WORK INSTRUCTION = Among the lines below, some may hold the word "Repeated"; state how many do, giving only the number.

Stored entries:
===

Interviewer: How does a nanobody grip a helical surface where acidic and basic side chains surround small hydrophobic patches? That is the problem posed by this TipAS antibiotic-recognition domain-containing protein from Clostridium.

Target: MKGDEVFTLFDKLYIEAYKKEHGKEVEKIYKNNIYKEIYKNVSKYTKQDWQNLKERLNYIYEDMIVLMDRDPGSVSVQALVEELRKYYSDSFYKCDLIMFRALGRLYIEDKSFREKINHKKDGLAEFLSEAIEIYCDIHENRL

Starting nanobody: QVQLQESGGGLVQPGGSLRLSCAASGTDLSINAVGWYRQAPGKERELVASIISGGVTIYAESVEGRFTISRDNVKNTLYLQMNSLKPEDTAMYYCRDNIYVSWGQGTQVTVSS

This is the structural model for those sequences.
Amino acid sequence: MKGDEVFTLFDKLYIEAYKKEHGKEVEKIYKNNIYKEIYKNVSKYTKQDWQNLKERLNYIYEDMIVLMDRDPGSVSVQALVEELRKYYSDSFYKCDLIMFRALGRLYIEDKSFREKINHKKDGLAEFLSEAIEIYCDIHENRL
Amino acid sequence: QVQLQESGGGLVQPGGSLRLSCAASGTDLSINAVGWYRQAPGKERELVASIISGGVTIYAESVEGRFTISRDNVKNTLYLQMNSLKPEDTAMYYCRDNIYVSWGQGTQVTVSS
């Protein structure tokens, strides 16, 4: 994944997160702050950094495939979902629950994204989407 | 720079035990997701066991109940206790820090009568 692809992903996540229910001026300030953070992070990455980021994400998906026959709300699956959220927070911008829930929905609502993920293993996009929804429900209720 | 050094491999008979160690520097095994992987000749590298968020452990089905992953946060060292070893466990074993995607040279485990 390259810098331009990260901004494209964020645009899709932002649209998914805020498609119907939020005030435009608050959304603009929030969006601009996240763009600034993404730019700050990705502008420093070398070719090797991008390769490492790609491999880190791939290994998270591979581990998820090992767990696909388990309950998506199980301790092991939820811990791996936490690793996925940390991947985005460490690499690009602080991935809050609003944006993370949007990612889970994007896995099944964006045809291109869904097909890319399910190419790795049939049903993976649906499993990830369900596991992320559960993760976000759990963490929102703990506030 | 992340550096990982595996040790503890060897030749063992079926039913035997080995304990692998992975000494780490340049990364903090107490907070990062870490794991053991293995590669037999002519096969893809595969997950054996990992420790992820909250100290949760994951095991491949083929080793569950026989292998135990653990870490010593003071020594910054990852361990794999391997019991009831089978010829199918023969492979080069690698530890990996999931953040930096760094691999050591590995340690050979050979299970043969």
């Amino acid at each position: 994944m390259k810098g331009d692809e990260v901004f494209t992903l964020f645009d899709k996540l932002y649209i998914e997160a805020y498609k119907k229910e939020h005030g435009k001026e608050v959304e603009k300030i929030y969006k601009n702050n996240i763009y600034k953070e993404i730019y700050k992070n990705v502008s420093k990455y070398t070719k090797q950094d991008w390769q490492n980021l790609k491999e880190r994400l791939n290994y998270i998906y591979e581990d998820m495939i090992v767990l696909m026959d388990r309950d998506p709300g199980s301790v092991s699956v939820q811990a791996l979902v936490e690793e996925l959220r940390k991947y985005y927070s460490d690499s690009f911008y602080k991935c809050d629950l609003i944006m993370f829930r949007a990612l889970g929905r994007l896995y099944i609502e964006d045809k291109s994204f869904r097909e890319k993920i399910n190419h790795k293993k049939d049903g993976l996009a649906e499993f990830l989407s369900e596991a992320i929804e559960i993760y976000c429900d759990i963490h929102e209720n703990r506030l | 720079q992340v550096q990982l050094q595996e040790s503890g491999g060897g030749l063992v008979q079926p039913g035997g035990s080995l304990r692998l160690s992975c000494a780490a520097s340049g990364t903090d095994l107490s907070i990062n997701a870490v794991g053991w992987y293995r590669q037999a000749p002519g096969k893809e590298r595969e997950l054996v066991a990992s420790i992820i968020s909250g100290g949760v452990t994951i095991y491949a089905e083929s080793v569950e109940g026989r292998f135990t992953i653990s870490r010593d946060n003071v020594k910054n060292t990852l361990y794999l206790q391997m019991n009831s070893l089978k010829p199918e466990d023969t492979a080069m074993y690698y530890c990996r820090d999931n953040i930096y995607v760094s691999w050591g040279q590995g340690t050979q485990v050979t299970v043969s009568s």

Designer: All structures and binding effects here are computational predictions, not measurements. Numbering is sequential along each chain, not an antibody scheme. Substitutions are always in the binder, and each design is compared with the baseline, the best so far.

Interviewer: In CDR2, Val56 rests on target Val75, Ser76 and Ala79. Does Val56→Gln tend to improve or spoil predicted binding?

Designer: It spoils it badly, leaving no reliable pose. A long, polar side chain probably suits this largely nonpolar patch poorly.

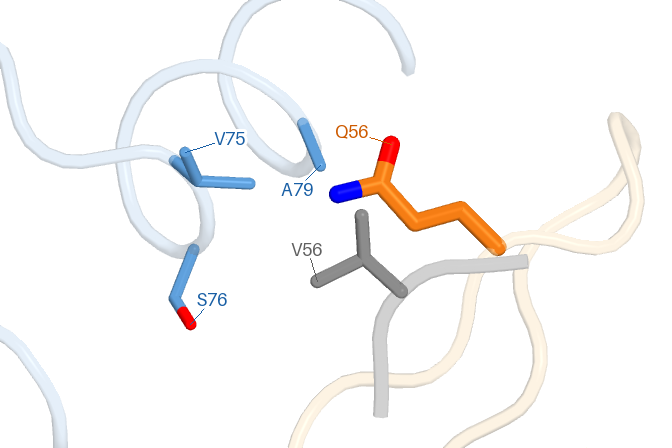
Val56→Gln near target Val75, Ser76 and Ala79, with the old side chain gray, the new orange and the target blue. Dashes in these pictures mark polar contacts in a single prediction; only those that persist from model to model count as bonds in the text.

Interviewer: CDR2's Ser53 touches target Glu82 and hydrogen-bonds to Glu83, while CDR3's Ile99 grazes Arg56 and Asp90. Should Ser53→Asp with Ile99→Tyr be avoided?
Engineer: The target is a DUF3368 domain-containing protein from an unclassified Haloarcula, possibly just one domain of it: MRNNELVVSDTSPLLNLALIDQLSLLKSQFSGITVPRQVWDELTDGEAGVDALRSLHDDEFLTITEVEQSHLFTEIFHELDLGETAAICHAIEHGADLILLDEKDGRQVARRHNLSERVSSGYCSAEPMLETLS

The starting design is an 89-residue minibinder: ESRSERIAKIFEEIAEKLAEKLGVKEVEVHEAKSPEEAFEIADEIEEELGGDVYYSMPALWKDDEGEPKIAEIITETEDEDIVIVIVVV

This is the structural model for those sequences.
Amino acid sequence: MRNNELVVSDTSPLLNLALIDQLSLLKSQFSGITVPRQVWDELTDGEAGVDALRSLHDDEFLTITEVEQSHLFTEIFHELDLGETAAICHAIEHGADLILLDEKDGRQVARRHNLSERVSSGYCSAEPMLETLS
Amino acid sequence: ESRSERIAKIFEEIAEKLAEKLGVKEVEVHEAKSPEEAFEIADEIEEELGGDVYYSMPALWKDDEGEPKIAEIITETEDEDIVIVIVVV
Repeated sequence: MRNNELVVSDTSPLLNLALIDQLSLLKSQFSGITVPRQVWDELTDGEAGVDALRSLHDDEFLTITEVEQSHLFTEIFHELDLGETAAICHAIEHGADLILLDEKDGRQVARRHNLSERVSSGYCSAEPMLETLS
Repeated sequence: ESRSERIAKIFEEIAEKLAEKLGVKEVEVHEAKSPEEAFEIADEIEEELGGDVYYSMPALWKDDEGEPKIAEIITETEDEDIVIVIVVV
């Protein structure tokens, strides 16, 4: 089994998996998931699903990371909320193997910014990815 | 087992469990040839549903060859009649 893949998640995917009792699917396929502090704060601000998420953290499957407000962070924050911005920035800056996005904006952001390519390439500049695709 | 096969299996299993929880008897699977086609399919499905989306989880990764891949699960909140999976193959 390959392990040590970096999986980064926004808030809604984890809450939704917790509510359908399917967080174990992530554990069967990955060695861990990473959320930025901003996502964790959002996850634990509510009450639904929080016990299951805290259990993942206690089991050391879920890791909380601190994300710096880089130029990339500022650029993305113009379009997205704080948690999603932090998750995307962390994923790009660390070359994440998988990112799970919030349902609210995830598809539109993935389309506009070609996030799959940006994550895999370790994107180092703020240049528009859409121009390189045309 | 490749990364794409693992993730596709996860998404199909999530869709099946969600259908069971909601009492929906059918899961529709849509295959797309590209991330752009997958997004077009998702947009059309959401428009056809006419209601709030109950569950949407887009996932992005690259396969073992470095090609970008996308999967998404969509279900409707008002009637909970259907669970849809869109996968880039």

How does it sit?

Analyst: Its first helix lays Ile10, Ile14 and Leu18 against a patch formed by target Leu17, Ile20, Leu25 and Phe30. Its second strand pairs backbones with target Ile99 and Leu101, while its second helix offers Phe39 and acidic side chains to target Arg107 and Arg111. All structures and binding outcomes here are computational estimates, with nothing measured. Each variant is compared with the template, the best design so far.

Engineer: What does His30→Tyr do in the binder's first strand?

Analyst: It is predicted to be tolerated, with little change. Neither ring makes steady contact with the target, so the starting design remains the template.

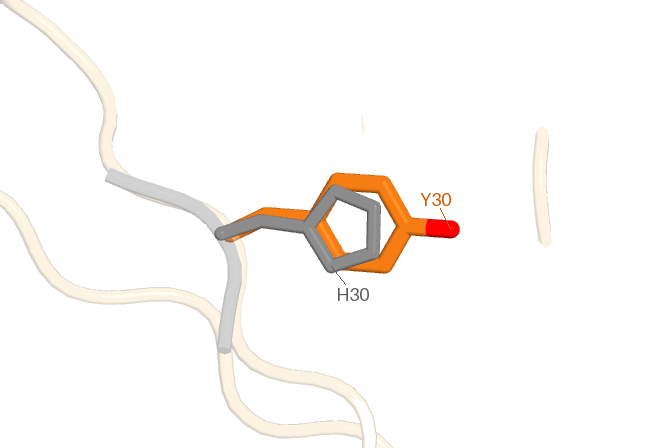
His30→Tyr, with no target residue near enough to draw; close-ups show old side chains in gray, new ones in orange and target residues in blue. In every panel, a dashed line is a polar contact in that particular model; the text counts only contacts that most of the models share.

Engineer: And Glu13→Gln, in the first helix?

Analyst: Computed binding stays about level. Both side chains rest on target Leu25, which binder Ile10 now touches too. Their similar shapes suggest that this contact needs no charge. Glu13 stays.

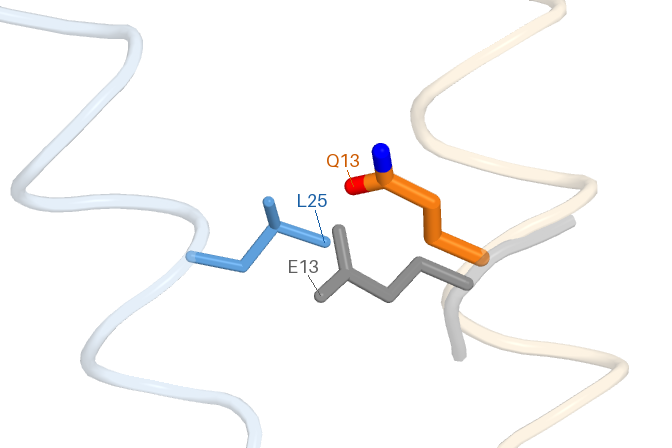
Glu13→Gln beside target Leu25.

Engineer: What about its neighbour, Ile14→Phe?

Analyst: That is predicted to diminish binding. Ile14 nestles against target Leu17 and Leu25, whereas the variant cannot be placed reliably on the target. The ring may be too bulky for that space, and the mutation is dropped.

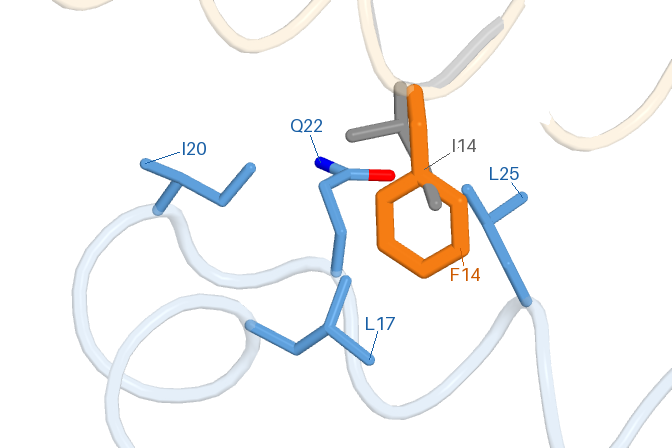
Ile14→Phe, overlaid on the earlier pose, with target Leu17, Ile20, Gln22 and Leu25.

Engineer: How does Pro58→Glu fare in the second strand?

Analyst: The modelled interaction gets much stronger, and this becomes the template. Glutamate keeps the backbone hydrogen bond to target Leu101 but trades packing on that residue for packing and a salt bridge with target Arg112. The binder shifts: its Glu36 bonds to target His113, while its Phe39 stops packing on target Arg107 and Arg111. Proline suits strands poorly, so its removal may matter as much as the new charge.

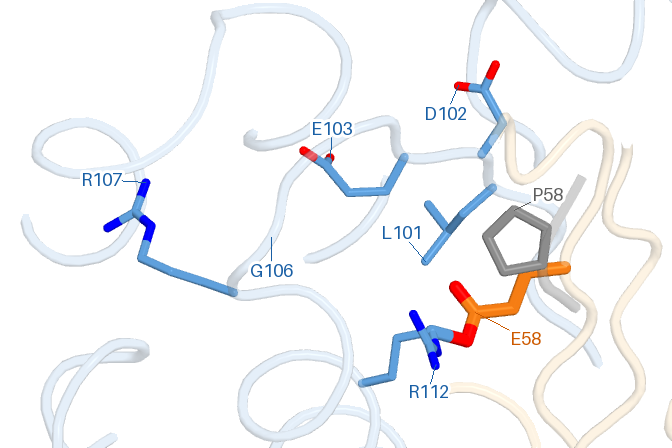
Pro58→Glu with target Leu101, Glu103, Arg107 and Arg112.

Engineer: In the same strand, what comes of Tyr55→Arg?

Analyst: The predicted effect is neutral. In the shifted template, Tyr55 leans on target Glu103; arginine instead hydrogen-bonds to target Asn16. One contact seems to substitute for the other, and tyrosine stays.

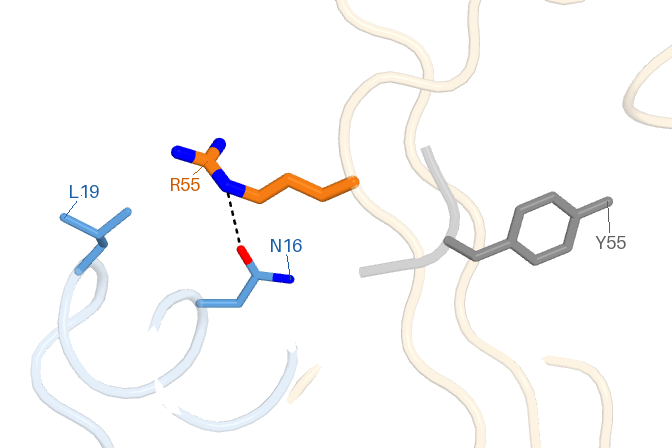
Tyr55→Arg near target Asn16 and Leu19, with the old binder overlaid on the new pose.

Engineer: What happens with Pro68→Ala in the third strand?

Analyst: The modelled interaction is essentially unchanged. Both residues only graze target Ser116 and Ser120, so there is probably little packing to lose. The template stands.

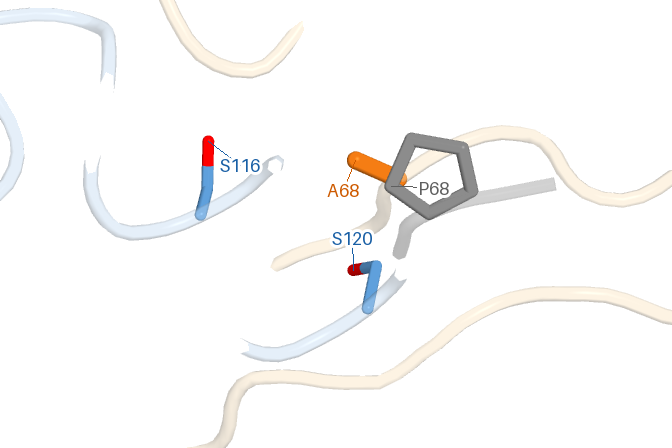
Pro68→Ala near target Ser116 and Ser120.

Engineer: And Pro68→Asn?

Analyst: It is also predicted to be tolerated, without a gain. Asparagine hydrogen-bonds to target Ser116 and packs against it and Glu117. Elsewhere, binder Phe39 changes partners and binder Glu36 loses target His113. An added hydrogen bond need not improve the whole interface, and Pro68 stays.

===

SOLUTION BELOW = 2